La exploración continuó en City Steam Brewery, donde fermentan cervezas como quien compone country. Fue una escena gloriosa, donde la espuma y la erudición convivían sin aspavientos.
El Wadsworth Atheneum Museum of Art nos recibió con su colección imponente: Caravaggio, Dalí, O’Keeffe. Hartford también sabe de belleza no práctica, de emociones crudas colgadas en las paredes.
Y luego, como antídoto, nos fuimos al Half Door, un pub irlandés que mezcla la madera oscura con el olor de la cebada. Pedí una pale ale. Y yo, que no suelo beber, ya me notaba la cabeza un poco a la birulé; un poco. Al día siguiente me levanté con una resaca que, mejor no describir.
Pasé también por el Connecticut Science Center, un delirio de arquitectura futurista y exposiciones interactivas.
No fue un aterrizaje; fue una epifanía. Hartford me ofreció el primer escenario americano de una obra vital que apenas comenzaba. Bajo el paraguas protector del Prof. Serrano, con el eco de su descubrimiento de la beta endorfina – escribir que, modestamente, un servidor también describió y sintetizo la Beta1- endorfina, pero era muy joven, era español y con ínfimas posibilidades del Nobel (aunque, me consta) que estuve en las cuentas de Suecia – resonando en cada presentación, cada seminario y cada brindis, yo daba mis primeros pasos en el laboratorio más exigente del mundo desde una ciudad que combinaba la dignidad de la historia con la sorpresa de lo íntimo. Y todavía quedaba…¡Boston! Y mi integración al “Conmemorativo” para pasar después al East Boston Hospital.

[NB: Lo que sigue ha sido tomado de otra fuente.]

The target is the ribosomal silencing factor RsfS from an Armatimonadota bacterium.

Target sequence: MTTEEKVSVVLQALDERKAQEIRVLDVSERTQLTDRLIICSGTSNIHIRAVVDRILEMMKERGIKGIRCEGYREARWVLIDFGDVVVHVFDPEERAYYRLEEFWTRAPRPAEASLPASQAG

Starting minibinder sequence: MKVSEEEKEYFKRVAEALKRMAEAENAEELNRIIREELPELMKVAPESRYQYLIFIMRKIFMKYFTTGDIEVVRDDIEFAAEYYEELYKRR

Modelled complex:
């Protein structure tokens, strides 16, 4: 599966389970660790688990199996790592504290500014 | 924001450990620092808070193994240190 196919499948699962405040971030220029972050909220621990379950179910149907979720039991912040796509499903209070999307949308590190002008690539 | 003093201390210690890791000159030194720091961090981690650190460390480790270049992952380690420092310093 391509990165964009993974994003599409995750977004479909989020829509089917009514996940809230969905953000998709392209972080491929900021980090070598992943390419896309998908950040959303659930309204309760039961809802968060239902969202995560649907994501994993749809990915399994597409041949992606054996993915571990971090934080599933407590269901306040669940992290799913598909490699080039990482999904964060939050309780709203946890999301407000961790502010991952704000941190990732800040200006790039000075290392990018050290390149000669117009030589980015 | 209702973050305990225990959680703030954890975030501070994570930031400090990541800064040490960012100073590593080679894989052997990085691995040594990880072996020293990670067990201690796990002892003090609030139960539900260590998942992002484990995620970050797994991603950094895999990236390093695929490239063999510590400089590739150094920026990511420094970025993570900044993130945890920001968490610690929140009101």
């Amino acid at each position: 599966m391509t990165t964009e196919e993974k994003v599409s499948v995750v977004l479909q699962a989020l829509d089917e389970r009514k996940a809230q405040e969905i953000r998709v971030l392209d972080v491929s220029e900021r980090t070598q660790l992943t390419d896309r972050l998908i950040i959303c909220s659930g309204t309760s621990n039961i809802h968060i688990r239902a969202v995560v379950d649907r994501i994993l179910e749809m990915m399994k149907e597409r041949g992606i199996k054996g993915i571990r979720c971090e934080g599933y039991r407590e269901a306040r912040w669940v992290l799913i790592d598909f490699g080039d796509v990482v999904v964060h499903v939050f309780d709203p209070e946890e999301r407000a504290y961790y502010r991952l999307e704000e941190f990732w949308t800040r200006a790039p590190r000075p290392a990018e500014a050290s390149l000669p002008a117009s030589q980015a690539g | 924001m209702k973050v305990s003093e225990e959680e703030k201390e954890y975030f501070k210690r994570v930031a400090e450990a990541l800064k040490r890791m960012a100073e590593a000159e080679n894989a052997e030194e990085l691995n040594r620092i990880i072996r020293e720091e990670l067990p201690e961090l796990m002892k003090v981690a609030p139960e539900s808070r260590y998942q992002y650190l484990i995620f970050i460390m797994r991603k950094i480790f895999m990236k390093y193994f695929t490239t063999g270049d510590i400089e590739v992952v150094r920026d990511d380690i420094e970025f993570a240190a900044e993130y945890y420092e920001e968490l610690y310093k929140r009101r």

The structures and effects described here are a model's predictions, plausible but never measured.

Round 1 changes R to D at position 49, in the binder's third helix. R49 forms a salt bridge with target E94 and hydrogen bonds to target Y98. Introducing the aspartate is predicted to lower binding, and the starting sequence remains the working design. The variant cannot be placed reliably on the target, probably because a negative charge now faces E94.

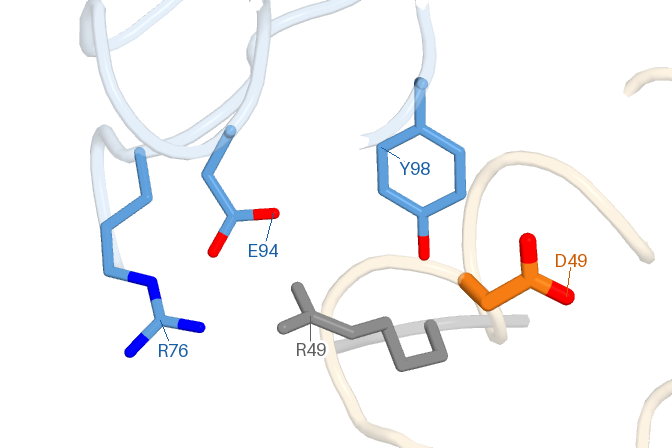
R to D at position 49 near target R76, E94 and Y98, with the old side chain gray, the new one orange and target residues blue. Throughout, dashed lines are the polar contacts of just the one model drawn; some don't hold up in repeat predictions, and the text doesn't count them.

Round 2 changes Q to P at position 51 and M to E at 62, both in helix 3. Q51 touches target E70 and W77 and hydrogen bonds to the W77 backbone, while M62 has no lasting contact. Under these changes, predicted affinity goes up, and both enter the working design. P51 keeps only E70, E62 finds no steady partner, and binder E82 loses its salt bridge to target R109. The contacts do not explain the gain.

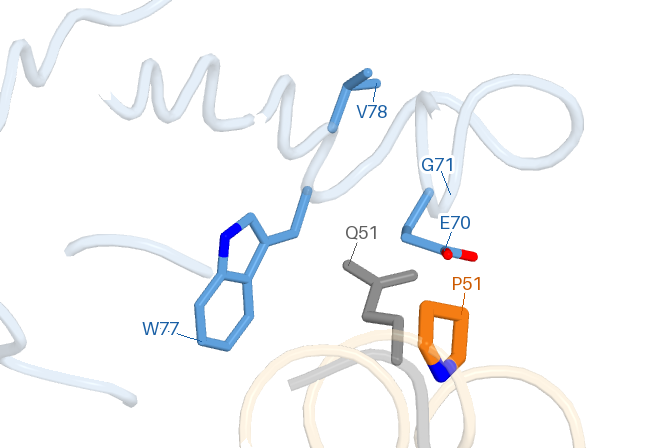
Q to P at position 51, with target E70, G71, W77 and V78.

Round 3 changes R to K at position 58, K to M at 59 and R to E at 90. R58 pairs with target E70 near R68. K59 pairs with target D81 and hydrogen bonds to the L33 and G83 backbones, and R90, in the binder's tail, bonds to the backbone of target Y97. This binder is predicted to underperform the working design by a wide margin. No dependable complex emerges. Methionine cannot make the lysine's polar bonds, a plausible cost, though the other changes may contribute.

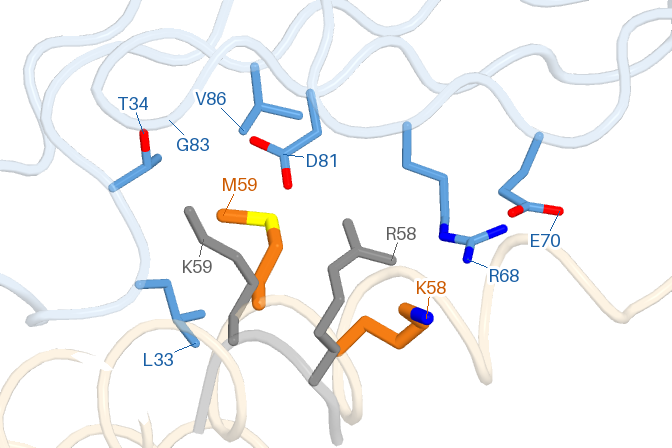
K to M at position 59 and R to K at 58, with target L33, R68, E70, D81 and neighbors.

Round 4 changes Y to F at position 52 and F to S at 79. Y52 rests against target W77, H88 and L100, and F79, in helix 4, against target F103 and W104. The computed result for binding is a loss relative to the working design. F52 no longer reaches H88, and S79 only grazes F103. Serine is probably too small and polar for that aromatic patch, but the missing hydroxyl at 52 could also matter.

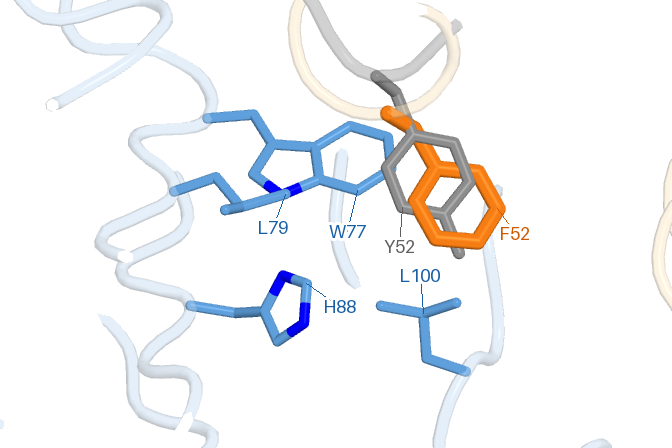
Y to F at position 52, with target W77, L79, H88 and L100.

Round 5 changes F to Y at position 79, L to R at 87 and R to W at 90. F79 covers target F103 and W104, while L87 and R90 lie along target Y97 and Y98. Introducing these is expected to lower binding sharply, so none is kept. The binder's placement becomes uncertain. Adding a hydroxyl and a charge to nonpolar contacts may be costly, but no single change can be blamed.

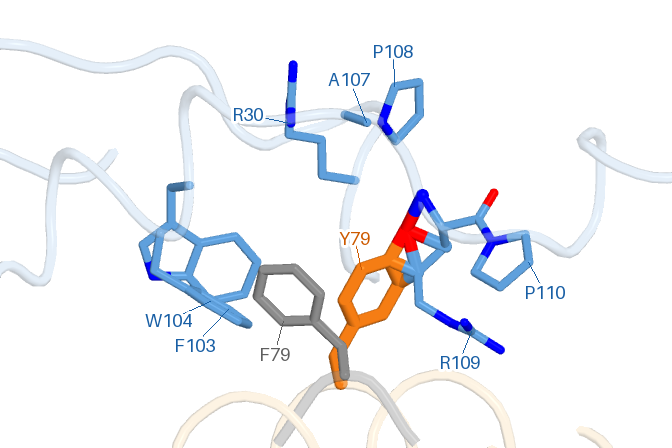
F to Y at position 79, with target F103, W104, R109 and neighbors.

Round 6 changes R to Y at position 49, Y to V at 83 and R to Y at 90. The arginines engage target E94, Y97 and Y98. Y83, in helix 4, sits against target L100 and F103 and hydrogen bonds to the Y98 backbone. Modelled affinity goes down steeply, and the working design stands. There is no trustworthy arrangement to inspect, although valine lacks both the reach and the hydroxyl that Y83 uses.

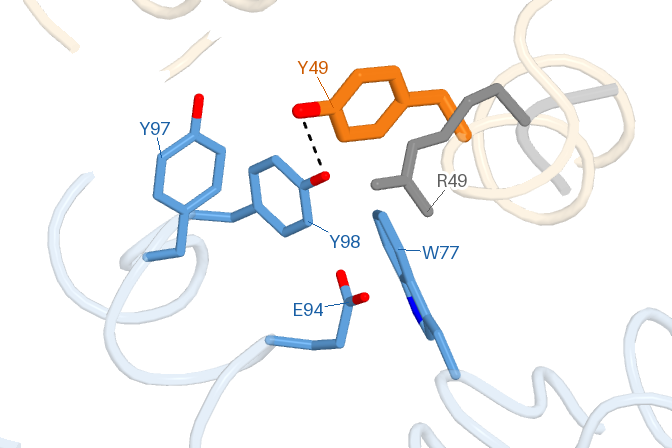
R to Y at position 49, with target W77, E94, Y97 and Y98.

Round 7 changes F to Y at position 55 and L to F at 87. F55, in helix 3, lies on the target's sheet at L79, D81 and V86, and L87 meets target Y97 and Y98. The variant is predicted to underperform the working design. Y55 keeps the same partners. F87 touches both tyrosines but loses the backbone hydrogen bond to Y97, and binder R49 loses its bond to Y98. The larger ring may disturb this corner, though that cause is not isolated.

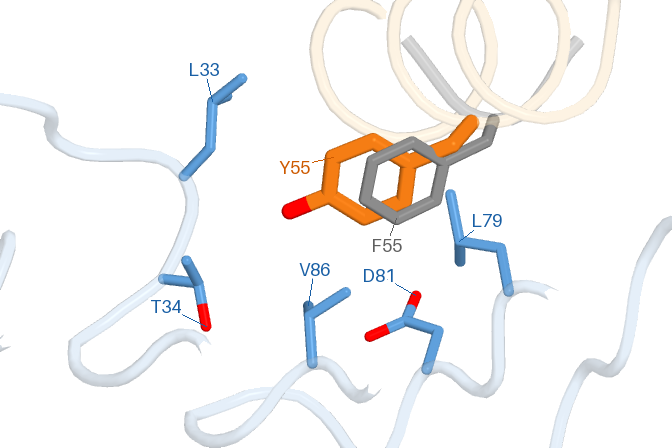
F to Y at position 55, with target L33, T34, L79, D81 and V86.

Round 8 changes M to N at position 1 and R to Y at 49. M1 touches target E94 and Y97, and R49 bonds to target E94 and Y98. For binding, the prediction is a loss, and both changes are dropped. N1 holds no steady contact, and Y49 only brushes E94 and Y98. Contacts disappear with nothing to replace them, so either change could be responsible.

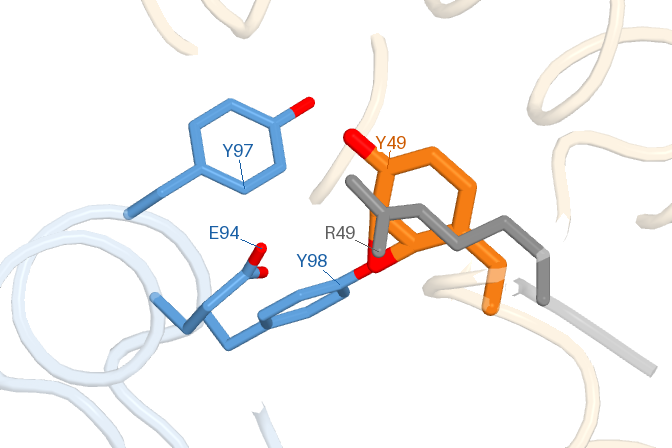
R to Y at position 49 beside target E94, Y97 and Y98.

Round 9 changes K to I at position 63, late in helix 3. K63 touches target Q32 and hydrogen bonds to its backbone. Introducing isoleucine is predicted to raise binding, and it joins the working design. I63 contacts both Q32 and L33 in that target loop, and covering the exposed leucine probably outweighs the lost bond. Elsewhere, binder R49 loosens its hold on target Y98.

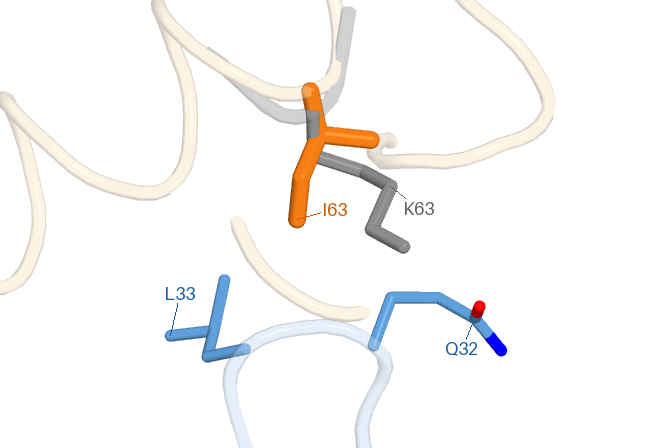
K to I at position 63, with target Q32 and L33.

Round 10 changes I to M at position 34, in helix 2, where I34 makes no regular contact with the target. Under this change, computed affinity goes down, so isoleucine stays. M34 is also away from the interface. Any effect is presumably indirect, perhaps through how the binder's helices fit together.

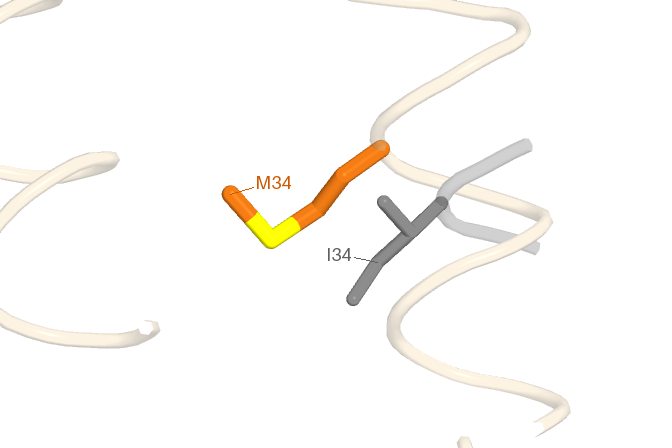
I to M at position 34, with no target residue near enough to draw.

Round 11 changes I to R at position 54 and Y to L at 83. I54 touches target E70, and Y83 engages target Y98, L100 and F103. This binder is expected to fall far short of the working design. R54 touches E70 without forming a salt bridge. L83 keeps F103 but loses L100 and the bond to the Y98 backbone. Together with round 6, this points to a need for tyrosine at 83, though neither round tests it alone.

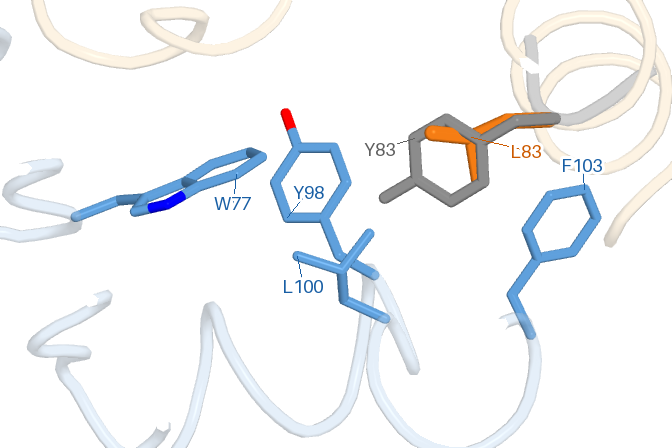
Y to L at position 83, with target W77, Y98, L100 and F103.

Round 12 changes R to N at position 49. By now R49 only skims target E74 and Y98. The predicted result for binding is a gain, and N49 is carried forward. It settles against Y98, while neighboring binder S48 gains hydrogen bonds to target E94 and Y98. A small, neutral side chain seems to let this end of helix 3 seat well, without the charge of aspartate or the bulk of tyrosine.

Hoy, cuando regreso mentalmente a aquellos días, no puedo separar al maestro de la ciudad, ni al aprendizaje del asombro. Harvard vendría después. Hartford fue el primer hogar de esta aventura.
Y eso es lo que queda de mis recuerdos el primer día en Norteamérica: El asqueroso resacón me dejo amnesia retrograda total sin visos de mejoría.
¡Qué le voy a hacer, si yo también vengo de zona mediterránea!
Firma invitada: Francisco R. Breijo-Márquez. Doctor en Medicina.